Awa Marie Coll-Seck (Photo courtesy RBM)

Introducing the global action plan at WHO headquarters in Geneva on Wednesday, Coll-Seck said that as a physician and former Minister of Health of the west African country of Senegal, she changed Senegal’s national policy for antimalarial treatment in 2001.

“After years of hesitation, the country finally agreed to implement WHO’s recommendations, and adopted artemisinin-based combination therapies as the first-line treatment for malaria over chloroquine and sulfadoxine pyrimethamine which were becoming increasingly ineffective,” she said.

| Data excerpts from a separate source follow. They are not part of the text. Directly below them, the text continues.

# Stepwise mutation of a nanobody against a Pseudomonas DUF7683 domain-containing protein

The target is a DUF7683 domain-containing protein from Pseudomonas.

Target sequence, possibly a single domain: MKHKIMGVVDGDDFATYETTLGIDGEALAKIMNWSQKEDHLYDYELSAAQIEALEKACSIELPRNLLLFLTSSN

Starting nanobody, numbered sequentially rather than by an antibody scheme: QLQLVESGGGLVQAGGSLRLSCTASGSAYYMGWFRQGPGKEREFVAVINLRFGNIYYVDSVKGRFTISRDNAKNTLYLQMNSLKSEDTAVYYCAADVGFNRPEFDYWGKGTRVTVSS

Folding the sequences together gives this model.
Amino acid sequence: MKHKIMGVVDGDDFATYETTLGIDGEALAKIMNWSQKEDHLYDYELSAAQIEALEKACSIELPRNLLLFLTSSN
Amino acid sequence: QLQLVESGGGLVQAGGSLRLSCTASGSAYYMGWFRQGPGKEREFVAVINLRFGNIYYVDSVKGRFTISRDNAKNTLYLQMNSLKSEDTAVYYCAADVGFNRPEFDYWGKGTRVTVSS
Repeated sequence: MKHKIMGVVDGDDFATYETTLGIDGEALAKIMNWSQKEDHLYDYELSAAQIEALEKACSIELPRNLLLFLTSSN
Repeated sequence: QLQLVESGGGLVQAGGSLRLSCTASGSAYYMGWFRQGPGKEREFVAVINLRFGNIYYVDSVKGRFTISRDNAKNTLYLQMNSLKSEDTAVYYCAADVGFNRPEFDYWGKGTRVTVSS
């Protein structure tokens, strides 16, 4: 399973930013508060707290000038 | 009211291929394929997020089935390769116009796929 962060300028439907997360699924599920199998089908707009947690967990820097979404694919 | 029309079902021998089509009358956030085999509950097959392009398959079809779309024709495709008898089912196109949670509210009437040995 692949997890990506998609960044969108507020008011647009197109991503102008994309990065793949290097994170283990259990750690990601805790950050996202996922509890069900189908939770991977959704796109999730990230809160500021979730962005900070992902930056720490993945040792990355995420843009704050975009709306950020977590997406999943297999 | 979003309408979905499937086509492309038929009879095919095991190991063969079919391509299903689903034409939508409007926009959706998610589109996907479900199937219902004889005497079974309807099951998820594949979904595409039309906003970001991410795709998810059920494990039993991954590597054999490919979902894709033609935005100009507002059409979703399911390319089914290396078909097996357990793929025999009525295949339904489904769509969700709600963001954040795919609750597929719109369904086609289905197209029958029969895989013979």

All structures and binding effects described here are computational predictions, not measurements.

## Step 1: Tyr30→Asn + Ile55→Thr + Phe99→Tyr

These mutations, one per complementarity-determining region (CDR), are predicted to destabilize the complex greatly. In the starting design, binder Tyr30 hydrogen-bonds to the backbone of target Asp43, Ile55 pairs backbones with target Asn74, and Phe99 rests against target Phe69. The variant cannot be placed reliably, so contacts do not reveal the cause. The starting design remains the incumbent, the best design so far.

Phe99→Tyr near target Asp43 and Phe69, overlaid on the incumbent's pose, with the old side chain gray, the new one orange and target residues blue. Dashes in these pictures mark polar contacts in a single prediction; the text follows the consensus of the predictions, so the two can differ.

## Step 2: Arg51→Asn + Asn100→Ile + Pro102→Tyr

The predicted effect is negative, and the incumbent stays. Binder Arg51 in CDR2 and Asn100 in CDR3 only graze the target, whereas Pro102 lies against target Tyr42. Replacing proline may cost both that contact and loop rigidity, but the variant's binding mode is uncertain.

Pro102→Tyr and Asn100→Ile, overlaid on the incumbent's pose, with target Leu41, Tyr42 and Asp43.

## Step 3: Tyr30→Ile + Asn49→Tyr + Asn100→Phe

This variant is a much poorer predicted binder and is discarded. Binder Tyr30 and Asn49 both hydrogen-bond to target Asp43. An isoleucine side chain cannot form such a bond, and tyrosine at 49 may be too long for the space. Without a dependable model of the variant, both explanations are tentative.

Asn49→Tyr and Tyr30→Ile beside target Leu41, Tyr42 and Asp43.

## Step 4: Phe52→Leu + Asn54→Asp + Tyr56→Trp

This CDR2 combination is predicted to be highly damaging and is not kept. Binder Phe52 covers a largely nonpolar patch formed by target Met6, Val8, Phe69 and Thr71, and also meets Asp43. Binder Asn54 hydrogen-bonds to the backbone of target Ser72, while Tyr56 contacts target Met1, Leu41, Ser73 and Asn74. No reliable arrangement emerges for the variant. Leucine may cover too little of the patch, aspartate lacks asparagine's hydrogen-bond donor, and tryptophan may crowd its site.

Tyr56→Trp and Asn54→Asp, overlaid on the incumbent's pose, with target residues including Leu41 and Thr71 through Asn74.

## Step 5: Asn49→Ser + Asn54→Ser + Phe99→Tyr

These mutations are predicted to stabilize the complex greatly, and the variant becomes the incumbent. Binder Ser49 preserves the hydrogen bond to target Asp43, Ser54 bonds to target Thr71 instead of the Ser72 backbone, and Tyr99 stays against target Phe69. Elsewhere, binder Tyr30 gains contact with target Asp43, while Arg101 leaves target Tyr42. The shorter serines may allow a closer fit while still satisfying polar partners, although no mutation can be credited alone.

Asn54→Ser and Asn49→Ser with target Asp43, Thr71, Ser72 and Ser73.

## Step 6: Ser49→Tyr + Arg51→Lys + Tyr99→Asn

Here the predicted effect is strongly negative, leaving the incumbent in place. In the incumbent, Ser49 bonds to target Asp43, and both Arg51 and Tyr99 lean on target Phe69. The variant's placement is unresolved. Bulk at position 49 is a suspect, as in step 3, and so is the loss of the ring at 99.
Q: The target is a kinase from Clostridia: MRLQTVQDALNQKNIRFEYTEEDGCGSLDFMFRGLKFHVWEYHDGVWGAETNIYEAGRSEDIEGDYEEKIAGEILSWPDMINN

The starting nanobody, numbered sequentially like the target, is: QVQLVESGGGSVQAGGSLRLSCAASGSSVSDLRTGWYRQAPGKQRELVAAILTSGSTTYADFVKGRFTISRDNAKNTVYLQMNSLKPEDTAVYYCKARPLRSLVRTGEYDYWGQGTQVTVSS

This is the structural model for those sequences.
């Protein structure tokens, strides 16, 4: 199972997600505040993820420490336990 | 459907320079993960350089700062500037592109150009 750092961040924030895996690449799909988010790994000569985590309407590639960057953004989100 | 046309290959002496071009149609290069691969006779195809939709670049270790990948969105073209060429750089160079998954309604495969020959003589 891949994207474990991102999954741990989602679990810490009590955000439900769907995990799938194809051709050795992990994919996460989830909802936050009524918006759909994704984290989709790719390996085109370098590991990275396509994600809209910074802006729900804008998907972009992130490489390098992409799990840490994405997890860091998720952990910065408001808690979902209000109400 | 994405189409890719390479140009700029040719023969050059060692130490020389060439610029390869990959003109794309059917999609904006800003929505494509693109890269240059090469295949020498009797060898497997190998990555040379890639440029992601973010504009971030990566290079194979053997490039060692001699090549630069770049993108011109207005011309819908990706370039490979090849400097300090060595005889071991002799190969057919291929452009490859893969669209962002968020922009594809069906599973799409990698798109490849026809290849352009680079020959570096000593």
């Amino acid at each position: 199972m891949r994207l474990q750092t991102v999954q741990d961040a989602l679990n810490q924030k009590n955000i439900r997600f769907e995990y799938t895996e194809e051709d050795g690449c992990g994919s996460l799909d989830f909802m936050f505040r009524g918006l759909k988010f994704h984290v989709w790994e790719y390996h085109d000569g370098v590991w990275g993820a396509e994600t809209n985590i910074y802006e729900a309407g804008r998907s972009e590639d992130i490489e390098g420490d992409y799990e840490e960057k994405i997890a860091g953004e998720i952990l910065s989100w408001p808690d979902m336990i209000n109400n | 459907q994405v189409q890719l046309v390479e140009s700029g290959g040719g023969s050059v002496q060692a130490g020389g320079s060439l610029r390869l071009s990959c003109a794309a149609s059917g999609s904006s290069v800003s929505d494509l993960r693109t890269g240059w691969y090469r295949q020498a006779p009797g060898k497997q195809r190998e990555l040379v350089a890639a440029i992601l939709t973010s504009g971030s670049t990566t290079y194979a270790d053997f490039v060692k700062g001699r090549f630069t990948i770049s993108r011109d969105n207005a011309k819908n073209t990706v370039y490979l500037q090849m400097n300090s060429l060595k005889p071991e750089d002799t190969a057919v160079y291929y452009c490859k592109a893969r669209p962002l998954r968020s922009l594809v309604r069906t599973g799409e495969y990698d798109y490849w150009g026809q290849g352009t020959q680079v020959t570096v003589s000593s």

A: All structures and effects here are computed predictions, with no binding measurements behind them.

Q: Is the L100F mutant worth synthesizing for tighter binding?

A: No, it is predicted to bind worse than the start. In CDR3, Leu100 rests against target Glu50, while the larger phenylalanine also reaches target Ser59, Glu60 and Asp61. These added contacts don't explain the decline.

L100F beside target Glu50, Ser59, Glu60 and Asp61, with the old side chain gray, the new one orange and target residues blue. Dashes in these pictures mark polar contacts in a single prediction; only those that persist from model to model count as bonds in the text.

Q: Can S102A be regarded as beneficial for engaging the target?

“Despite clear evidence that chloroquine resistance was progressively spreading from Southeast Asia to sub-Saharan Africa, no global containment strategy was prepared or adopted. As a result, malaria mortality was increasing worldwide, with hundreds of thousands of additional deaths occurring every year, particularly in sub-Saharan Africa,” Coll-Seck recalled. “Thus, the malaria parasite defeated the international community.”

“We must not let the widespread failure of malaria drugs happen again, particularly now that remarkable progress has been achieved in a large number of malaria-endemic countries,” she said.

Coll-Seck reminded the international donor community, “We now have a coordinated plan to stop the spread of resistant parasites, but we need additional funding to fully implement it.”